O recurso do impugnante B coloca como questões a resolver:
Recurso da matéria de facto no que toca à impugnação do ponto da sentença que deu como não provado que o impugnante não residisse …
Eficácia da declaração resolutiva remetida pelo srº administrador da insolvência ao impugnante e recorrente.
Caducidade do direito de proceder à resolução, por decurso do prazo.
O recurso do impugnante ... coloca como questão a resolver:
a- Desnecessidade de declaração resolutiva quanto a terceiro interveniente em negócio do insolvente afetado pela resolução
b- Requisito da má fé de terceiro nos casos em que trata de resolução incondicional.
Conhecendo:
Fundamentação de facto:
Dá-se aqui por reproduzida a factualidade supra.
Fundamentação de direito:
Recurso do impugnante B:
I Da impugnação da matéria de facto:
Liminarmente, neste passo, do recurso do apelante B temos por assente que o recorrente que impugne a decisão relativa à matéria de facto terá de cumprir o ónus de alegação que lhe é imposto pelo artigo 640º do CPC sem o que verá o seu recurso ser rejeitado.
Efectivamente, o artigo 640º do CPC (ao que nos interessa) prescreve que:
“1 - Quando seja impugnada a decisão sobre a matéria de facto, deve o recorrente obrigatoriamente especificar, sob pena de rejeição:
a) Os concretos pontos de facto que considera incorretamente julgados;
b) Os concretos meios probatórios, constantes do processo ou de registo ou gravação nele realizada, que impunham decisão sobre os pontos da matéria de facto impugnados diversa da recorrida;
c) A decisão que, no seu entender, deve ser proferida sobre as questões de facto impugnadas.
2 …”
Da simples leitura do corpo da norma surge claro que o recurso deve ser rejeitado, se, designadamente falta a posição expressa sobre o resultado pretendido relativamente a cada segmento da impugnação.(alínea c))
Ora, este resultado pretendido a que a lei alude consiste na forma como no entender do recorrente deve ser alterada a matéria de facto impugnada e a nova redação que como tal a resposta questionada deve merecer.
Sucede que o recorrente, nem no corpo da alegações nem nas conclusões, cumpre este ónus que lhe é imposto pela alinea c) do artº 640º limitando-se a requerer a «renovação da prova» quanto à factualidade impugnada.
Donde que, o seu recurso é rejeitado de acordo com o disposto no artº 640º nº 1 e c) do CPC.

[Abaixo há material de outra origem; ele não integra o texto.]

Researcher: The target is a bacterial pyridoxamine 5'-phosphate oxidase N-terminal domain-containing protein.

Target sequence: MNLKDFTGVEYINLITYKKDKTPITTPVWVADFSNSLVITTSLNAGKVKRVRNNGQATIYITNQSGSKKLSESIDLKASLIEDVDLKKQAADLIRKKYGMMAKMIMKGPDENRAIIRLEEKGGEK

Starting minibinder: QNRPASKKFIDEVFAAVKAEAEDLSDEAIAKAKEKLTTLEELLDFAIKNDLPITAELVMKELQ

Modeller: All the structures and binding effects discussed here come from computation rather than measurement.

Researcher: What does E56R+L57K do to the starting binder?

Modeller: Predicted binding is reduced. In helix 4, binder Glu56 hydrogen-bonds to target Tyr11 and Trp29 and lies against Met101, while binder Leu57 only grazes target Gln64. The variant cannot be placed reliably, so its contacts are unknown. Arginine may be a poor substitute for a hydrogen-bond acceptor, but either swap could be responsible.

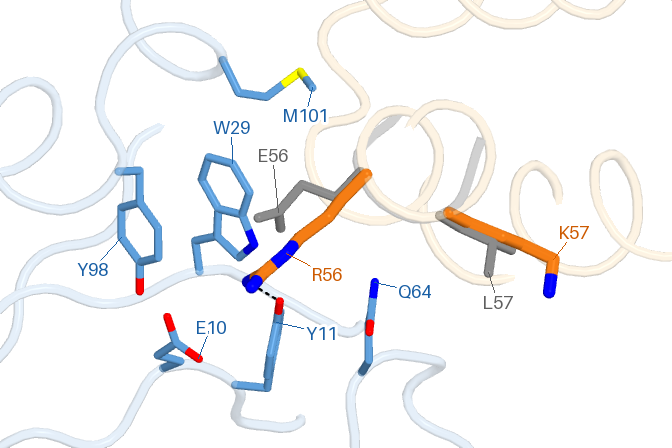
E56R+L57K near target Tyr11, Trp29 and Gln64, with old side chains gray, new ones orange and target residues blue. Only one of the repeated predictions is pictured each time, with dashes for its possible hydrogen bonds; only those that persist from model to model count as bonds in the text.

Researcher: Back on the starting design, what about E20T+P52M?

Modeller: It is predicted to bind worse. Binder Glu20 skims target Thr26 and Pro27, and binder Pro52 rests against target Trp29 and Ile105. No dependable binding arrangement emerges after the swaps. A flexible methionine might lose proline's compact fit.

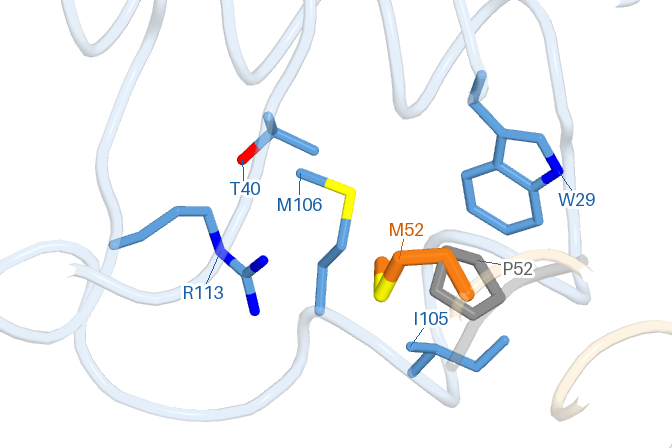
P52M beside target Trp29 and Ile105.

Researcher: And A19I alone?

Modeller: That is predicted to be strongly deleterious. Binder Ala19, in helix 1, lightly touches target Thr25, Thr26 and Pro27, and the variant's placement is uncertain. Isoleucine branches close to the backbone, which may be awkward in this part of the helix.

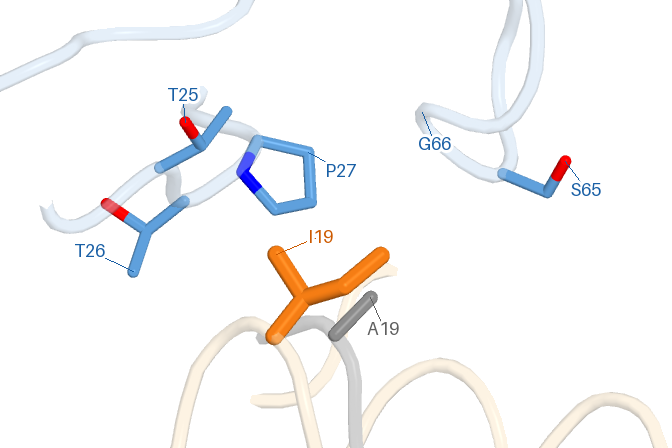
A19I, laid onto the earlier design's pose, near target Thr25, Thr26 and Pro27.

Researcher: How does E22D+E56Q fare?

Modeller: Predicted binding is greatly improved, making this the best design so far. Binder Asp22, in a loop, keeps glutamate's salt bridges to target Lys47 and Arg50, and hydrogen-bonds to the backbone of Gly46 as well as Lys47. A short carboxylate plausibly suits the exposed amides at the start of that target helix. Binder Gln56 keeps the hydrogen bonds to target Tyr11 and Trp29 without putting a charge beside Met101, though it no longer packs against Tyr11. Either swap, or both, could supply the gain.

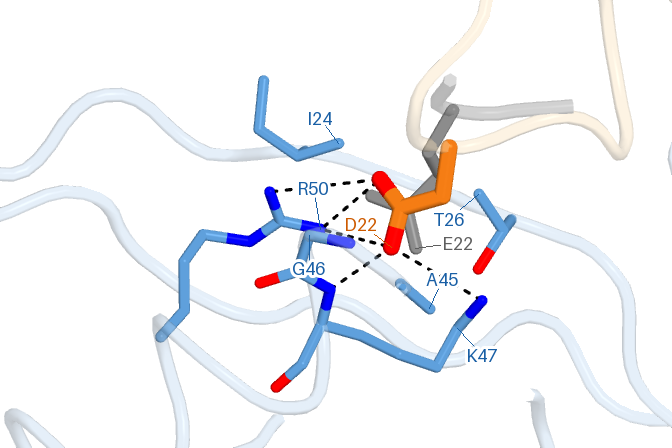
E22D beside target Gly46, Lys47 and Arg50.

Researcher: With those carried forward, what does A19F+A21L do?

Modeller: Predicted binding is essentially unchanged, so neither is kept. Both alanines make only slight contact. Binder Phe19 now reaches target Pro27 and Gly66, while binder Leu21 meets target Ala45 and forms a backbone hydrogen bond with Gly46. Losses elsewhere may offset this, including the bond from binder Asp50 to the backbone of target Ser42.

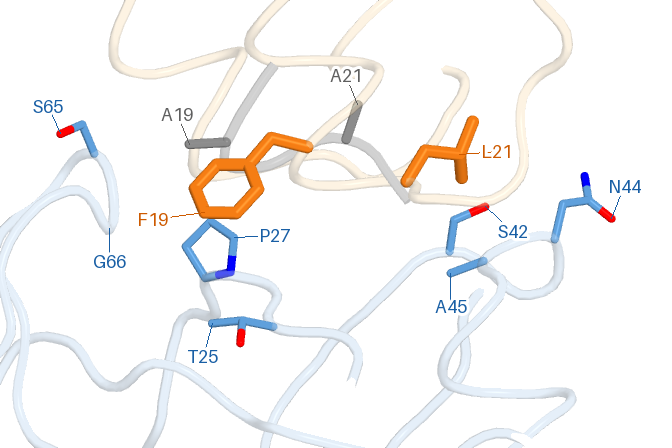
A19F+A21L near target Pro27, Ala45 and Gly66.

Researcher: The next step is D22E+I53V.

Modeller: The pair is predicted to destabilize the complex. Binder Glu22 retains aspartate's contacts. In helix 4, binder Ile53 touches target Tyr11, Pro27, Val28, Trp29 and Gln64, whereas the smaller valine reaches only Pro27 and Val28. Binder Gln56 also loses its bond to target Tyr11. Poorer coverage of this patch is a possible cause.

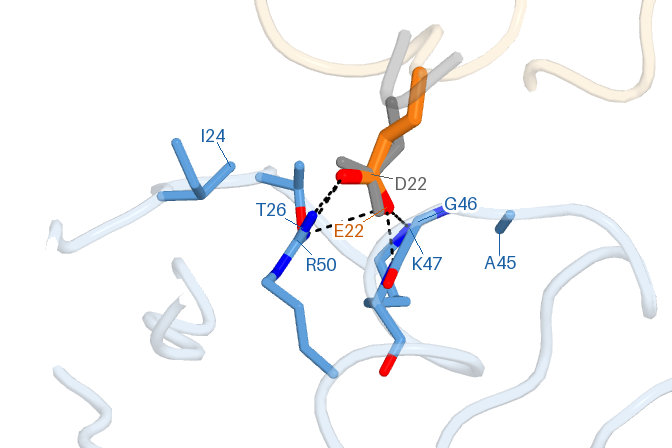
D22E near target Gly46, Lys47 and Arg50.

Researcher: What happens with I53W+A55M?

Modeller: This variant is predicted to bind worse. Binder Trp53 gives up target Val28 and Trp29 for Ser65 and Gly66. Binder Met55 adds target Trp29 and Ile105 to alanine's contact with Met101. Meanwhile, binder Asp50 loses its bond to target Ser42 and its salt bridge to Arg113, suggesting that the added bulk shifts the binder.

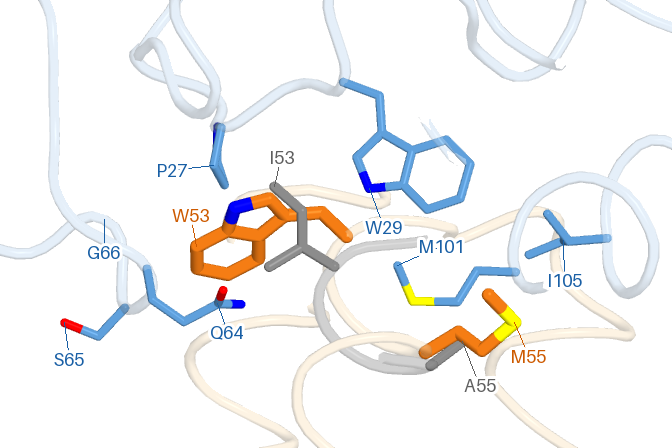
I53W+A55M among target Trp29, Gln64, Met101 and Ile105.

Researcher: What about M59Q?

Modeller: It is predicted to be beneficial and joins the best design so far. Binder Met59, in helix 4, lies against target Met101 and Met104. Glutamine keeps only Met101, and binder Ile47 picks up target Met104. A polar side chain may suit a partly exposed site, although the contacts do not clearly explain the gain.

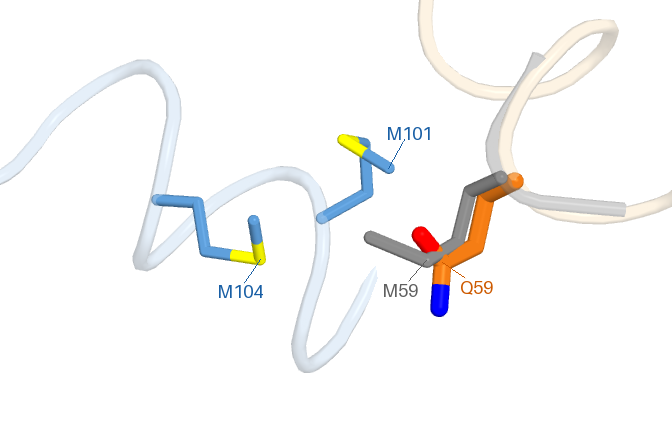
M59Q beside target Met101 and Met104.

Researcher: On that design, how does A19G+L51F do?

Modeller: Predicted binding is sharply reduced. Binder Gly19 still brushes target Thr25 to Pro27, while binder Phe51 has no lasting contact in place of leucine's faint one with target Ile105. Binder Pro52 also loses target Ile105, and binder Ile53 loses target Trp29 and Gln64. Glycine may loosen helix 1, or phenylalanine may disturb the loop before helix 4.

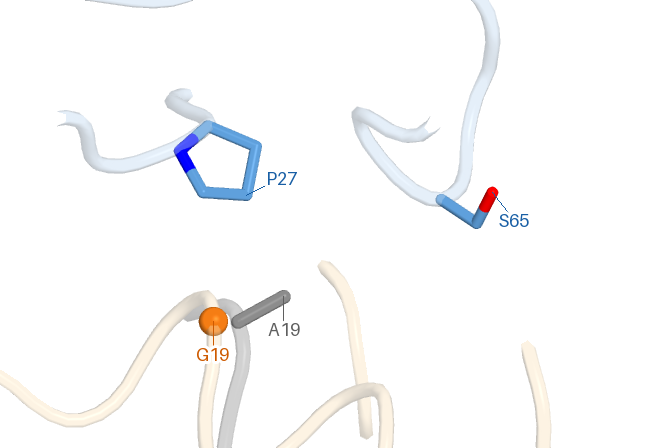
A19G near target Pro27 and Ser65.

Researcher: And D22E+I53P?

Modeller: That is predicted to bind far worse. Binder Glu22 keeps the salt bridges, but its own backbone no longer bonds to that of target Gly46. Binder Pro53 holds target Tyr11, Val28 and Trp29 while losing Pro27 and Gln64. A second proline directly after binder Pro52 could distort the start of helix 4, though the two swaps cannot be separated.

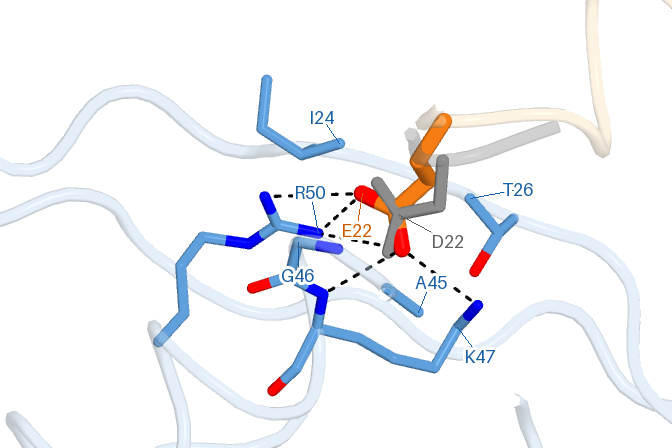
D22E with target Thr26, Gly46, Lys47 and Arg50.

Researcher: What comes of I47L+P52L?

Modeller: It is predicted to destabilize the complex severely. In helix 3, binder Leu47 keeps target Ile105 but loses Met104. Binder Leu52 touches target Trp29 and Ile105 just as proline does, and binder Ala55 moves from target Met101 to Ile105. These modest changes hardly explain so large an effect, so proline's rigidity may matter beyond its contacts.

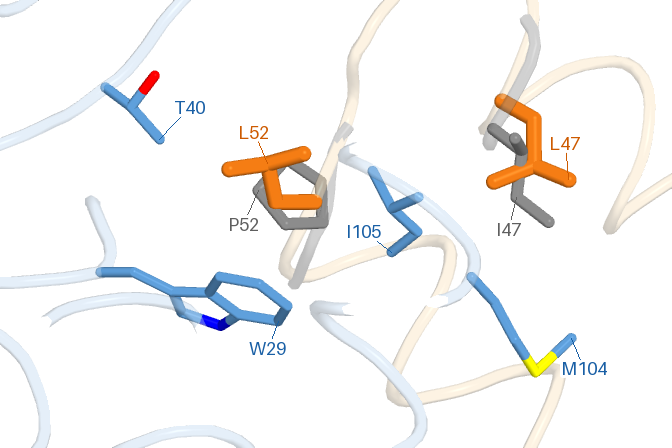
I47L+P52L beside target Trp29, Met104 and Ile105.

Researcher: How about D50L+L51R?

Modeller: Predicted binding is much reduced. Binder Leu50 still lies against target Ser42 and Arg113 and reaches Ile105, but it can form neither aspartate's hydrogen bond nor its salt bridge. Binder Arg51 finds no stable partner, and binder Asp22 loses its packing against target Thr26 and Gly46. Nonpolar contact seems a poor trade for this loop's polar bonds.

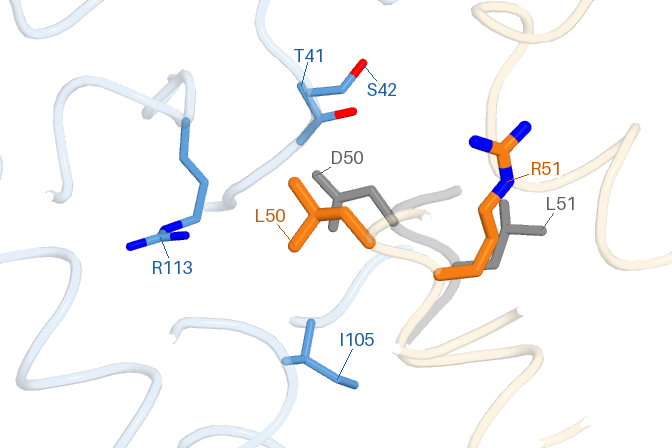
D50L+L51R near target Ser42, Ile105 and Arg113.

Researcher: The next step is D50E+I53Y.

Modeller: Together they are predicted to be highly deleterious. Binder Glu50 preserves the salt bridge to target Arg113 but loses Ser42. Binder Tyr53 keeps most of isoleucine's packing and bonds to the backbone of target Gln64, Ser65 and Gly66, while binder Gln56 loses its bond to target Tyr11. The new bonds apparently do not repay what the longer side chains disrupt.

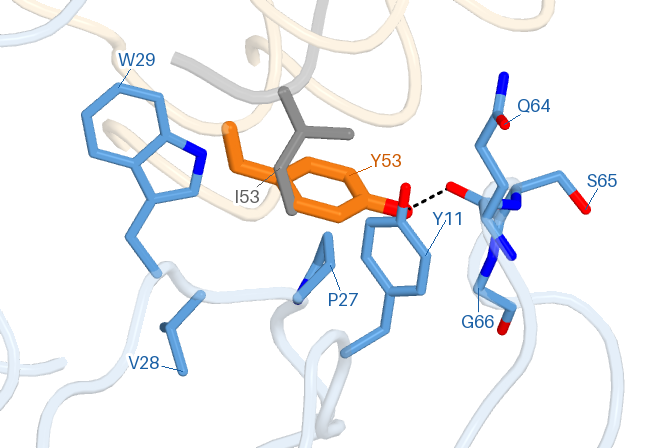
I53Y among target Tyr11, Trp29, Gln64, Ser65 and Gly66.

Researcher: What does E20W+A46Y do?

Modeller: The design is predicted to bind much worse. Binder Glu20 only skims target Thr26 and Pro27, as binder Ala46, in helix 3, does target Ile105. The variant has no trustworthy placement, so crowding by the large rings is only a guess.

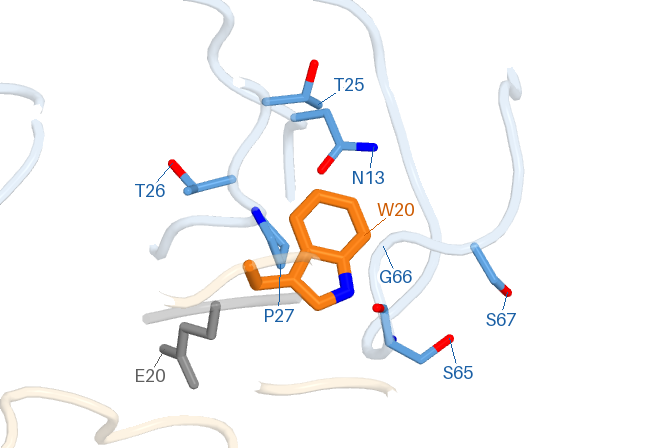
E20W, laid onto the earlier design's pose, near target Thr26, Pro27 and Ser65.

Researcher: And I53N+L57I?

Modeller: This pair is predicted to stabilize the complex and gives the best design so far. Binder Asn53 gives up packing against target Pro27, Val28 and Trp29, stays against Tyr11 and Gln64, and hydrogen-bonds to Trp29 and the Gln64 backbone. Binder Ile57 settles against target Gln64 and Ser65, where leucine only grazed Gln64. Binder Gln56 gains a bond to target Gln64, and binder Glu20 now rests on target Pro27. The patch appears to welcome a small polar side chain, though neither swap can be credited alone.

II Mais pretende o apelante que são não demonstrou que o sr administrador tenha efetivamente comunicado a resolução dos negócios jurídicos em causa ao apelante o que nos remete para a apreciação do regime legal da declaração resolutiva e da sua eficácia.
De acordo com com o art. 123º, nº 1 do CIRE, nos seis meses após o conhecimento do acto, ainda que nunca depois de decorridos dois anos sobre a data da declaração de insolvência, pode a resolução ser efetuada pelo administrador da insolvência, por carta registada com aviso de receção, e, também, por via de exceção, pode a resolução ser declarada sem dependência de prazo enquanto o negócio não estiver cumprido (n.º 2 do mesmo artigo).
( Só por mera dialética refira-se, no seguimento de Rosário Epifânio, que mesmo não tendo decorrido ainda os seis meses após o conhecimento do acto (ou, até, que o negócio não se encontre cumprido), a resolução encontra um limite intransponível: uma vez que ao abrigo do art. 233º, n.º 1, al. a), cessam todos os efeitos da declaração de insolvência, com o encerramento do processo de insolvência e assim se preclude a possibilidade de resolução do acto. Cfr. AC. STJ 30.09.08 (Cardoso de Albuquerque).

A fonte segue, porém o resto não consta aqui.